Give the number of lines in the records below that contain the word "domain". State only that number.

Saved data entries
------------------------------------------------

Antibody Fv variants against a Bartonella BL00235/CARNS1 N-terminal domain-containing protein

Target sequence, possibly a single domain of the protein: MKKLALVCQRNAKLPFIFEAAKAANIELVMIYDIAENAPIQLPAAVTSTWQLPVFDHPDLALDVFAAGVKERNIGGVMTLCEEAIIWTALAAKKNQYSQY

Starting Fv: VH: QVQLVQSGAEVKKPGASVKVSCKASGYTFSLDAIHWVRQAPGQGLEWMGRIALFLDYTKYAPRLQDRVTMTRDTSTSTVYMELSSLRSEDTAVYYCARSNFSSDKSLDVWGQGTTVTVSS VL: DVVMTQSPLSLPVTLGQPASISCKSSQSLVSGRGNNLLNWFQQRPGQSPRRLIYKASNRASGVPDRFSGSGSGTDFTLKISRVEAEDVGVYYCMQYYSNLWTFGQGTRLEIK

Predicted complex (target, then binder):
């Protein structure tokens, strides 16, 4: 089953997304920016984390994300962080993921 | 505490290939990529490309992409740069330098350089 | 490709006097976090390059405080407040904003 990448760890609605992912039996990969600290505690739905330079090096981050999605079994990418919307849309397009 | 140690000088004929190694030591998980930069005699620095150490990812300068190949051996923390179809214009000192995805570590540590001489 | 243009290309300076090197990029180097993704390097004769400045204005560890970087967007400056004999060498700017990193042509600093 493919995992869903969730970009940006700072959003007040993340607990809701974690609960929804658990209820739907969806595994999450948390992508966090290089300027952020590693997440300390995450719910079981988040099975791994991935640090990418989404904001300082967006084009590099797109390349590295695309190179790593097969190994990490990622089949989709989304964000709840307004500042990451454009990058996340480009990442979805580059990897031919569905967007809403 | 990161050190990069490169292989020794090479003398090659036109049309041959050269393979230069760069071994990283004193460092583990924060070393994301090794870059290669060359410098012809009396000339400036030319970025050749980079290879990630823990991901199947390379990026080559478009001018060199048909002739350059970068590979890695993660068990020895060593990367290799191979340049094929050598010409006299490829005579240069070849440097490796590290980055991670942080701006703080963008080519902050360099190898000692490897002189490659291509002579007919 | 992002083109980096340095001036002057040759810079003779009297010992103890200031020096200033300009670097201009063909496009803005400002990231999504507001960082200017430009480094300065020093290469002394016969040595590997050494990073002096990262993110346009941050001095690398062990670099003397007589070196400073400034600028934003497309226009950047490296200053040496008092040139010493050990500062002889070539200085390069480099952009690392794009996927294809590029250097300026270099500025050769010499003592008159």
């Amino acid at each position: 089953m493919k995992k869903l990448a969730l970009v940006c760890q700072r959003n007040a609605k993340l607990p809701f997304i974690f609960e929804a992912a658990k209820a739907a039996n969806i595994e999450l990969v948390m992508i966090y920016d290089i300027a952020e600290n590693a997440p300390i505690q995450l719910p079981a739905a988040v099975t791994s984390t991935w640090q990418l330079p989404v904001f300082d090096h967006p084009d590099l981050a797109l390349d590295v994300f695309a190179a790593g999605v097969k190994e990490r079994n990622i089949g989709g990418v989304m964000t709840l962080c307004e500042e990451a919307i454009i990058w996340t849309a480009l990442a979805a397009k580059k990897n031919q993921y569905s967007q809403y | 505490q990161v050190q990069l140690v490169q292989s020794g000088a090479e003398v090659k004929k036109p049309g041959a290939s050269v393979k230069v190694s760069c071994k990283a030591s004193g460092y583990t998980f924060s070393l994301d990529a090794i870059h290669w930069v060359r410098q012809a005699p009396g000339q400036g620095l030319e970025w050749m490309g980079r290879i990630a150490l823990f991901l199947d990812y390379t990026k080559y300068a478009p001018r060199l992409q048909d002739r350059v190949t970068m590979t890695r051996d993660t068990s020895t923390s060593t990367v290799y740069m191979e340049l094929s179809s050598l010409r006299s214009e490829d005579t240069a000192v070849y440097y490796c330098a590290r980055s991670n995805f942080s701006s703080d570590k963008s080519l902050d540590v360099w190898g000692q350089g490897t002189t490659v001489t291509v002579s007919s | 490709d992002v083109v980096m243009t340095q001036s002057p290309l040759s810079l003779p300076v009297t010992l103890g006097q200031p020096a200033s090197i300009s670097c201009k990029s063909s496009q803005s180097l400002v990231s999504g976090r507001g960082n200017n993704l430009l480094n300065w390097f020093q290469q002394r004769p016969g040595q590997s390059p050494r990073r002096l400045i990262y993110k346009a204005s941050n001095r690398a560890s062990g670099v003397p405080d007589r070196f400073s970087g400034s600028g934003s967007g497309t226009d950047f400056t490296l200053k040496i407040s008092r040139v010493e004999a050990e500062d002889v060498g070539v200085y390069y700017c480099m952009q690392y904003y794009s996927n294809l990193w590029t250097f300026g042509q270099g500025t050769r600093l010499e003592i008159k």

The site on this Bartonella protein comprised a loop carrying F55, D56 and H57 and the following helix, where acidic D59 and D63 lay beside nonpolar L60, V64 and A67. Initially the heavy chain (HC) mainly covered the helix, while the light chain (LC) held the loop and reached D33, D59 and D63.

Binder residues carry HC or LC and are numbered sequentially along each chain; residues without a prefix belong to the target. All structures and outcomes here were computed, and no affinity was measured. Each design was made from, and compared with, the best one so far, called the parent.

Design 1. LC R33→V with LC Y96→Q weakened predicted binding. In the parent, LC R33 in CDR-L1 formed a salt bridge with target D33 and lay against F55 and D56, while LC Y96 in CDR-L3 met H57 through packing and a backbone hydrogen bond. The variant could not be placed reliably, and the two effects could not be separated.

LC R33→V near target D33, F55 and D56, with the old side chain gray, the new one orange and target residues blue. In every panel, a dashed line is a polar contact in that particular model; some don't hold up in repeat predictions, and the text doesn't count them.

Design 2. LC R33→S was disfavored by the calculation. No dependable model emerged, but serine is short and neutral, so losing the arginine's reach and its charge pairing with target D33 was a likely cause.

------------------------------------------------

◆ **Solved exercise**
2